Data supplied START
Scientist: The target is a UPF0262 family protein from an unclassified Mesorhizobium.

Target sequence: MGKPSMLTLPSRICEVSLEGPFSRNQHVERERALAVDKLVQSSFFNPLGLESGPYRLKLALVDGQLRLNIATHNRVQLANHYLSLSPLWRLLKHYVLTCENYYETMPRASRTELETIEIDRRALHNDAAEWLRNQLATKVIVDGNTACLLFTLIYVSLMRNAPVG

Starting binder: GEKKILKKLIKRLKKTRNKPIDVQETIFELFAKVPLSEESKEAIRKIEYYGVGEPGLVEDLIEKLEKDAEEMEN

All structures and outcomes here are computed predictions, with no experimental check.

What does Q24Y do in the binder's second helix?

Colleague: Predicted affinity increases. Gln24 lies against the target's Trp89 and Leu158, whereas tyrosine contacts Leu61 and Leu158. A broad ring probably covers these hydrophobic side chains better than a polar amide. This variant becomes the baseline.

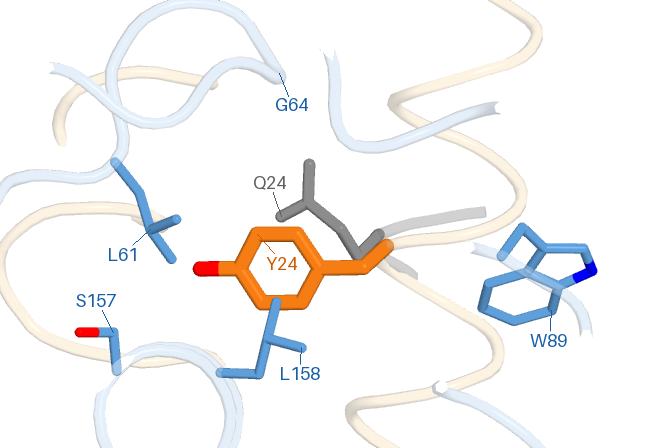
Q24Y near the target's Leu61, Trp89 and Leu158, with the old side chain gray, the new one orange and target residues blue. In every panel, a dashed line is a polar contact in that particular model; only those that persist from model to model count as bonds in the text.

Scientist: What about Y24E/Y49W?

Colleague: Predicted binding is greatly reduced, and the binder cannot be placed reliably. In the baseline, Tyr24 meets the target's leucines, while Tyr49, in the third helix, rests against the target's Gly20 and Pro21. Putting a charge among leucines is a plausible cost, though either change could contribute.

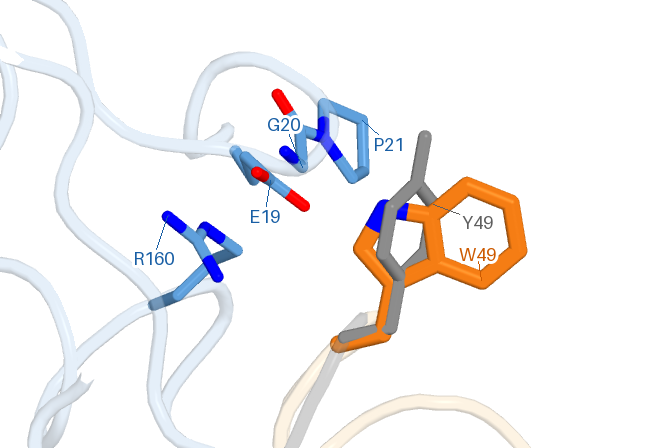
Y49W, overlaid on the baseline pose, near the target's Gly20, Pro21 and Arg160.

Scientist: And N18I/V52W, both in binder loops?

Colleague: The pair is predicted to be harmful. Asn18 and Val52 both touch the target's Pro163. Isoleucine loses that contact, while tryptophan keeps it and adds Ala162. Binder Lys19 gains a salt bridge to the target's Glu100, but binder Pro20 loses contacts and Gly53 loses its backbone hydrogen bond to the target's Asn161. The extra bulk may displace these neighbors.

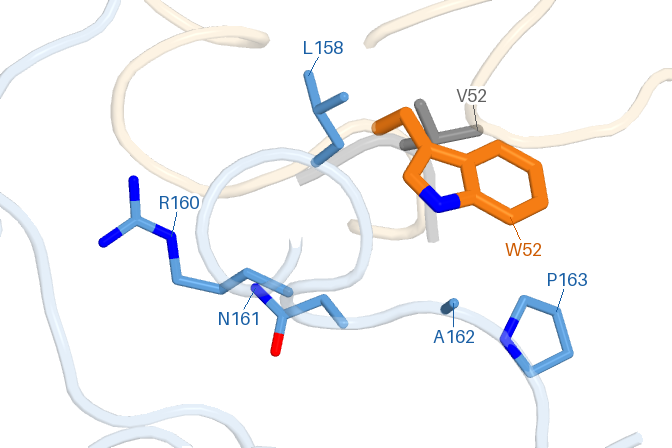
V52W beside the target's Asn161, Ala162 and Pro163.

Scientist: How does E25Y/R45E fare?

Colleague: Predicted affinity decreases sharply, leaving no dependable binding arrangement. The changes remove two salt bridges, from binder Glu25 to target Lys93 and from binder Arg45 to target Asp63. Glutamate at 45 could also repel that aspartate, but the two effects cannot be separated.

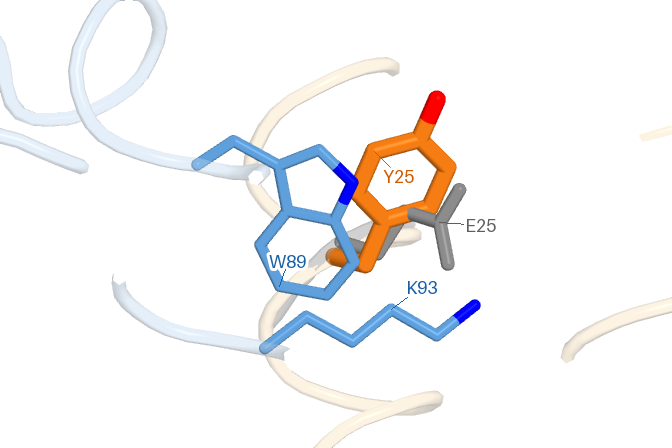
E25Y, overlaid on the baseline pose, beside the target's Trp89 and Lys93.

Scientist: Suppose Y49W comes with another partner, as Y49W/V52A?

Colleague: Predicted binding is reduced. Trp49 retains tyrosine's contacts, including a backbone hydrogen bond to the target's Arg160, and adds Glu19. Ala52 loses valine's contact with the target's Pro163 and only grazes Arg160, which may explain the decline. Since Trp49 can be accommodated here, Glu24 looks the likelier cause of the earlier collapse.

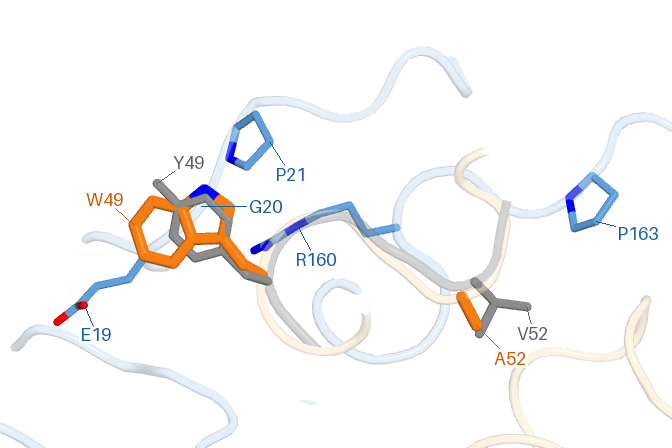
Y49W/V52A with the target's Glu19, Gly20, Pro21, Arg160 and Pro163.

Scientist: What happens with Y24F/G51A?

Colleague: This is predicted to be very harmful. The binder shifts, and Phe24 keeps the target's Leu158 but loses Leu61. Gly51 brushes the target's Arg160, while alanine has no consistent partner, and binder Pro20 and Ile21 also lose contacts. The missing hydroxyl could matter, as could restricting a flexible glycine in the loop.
Data supplied END
Exercise instructions :: What is wanted is every line from the first line of the entries through the line that contains "What does Q24Y", given again exactly.

Result of this exercise ::
Scientist: The target is a UPF0262 family protein from an unclassified Mesorhizobium.

Target sequence: MGKPSMLTLPSRICEVSLEGPFSRNQHVERERALAVDKLVQSSFFNPLGLESGPYRLKLALVDGQLRLNIATHNRVQLANHYLSLSPLWRLLKHYVLTCENYYETMPRASRTELETIEIDRRALHNDAAEWLRNQLATKVIVDGNTACLLFTLIYVSLMRNAPVG

Starting binder: GEKKILKKLIKRLKKTRNKPIDVQETIFELFAKVPLSEESKEAIRKIEYYGVGEPGLVEDLIEKLEKDAEEMEN

All structures and outcomes here are computed predictions, with no experimental check.

What does Q24Y do in the binder's second helix?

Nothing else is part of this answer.